Was your birthday all right? Mary asked, driving home from the party. Was it what you wanted? Dozens of old friends had come, some he hadn’t seen for years. His college roommate, Stephen, had even driven down from Boston. O’Neil told her it was; it was perfect, he said. You know, in this light, you don’t look forty, Mary said, and squeezed his hand promisingly. My gift to you comes later, handsome man.
She meant she was pregnant. She did not tell him that night, but he thought she would soon; that was how it had been the first two times, Mary keeping the news to herself until she was sure, living alone with her secret like the answer to a question she wasn’t sure anyone had posed. Well, he thought as sleep came to him, perhaps it wasn’t so. She would tell him, or not. She was, or she wasn’t. He would wait to hear. So, in the meantime, his belief-for that’s what it was-would be a secret too.
Monday he drove to work, his mind buzzing with happiness.
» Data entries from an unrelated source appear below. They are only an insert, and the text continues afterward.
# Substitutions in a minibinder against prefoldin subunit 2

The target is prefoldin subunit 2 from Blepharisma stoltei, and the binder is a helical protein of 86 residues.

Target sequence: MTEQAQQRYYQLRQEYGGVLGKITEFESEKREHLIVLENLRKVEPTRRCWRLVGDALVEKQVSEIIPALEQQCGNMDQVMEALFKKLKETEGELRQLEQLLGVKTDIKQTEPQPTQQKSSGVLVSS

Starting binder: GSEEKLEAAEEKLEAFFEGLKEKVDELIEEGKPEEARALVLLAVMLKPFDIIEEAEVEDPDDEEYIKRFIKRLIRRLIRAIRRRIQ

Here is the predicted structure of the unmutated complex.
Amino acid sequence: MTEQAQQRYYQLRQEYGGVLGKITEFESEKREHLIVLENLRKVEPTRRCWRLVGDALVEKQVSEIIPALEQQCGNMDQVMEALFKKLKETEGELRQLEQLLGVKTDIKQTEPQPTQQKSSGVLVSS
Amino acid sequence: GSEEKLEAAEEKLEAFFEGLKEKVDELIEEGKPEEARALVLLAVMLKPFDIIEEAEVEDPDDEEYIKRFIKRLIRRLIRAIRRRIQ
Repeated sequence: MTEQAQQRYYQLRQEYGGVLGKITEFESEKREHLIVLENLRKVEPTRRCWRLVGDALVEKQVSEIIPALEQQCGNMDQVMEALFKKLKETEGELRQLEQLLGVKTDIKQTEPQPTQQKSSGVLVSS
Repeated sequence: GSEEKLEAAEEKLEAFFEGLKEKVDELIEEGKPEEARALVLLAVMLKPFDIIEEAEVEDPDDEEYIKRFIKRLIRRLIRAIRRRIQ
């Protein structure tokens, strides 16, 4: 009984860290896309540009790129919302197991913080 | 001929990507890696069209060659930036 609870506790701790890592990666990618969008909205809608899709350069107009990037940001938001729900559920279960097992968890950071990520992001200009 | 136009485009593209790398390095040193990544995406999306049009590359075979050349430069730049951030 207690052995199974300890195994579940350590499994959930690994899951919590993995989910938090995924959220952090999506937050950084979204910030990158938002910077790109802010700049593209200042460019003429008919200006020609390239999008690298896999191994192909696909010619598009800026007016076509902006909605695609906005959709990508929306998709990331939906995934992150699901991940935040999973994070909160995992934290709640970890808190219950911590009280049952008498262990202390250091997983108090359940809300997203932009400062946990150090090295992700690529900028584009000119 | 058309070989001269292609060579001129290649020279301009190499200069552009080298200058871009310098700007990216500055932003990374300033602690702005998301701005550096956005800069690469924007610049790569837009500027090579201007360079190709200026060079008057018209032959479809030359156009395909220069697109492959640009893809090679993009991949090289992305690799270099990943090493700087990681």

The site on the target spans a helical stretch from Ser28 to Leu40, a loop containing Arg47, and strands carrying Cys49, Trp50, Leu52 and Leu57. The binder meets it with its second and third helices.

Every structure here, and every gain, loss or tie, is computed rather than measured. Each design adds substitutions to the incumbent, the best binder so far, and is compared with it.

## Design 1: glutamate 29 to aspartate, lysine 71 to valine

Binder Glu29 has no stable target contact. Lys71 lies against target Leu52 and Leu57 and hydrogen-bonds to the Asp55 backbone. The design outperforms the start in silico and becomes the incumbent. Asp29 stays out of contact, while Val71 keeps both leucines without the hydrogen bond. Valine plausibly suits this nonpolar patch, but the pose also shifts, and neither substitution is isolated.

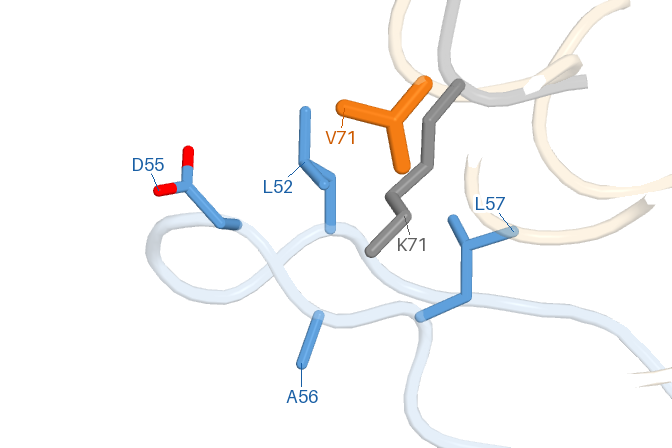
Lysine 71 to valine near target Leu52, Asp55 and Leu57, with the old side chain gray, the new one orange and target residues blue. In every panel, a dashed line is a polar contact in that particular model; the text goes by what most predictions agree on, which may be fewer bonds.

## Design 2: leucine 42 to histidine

Everything he saw-the morning sunlight rebounding in the turning leaves, the bright yellow school buses and dutiful crossing guards, a woman putting on lipstick in her rearview mirror at a stop sign-filled him with a strange delight. It flowed through him like a benign electric current. So much joy! So much to look forward to! The awful months were over; he had stepped back into life. In the faculty workroom the morning talk among his colleagues was still of summer pleasures, of gardens planted and trips taken, of books read and movies seen, of mountains scaled and rivers kayaked and long, unhurried days doing nothing at all. They were teachers, with more time than money; their enjoyments, modest to a fault, seemed to O’Neil to possess the same unassuming purity of green grass, summer light, and flowers in a pail, and he listened to their stories with a feeling like kinship. This life they described was, after all, the same one he had chosen.
“O’Neil, what’s gotten into you?” someone asked-the science teacher who, so long ago, had explained the leaves to him. “Nine months to go,” Paul said. “What’s there to be so happy about? You’re grinning like an ape.”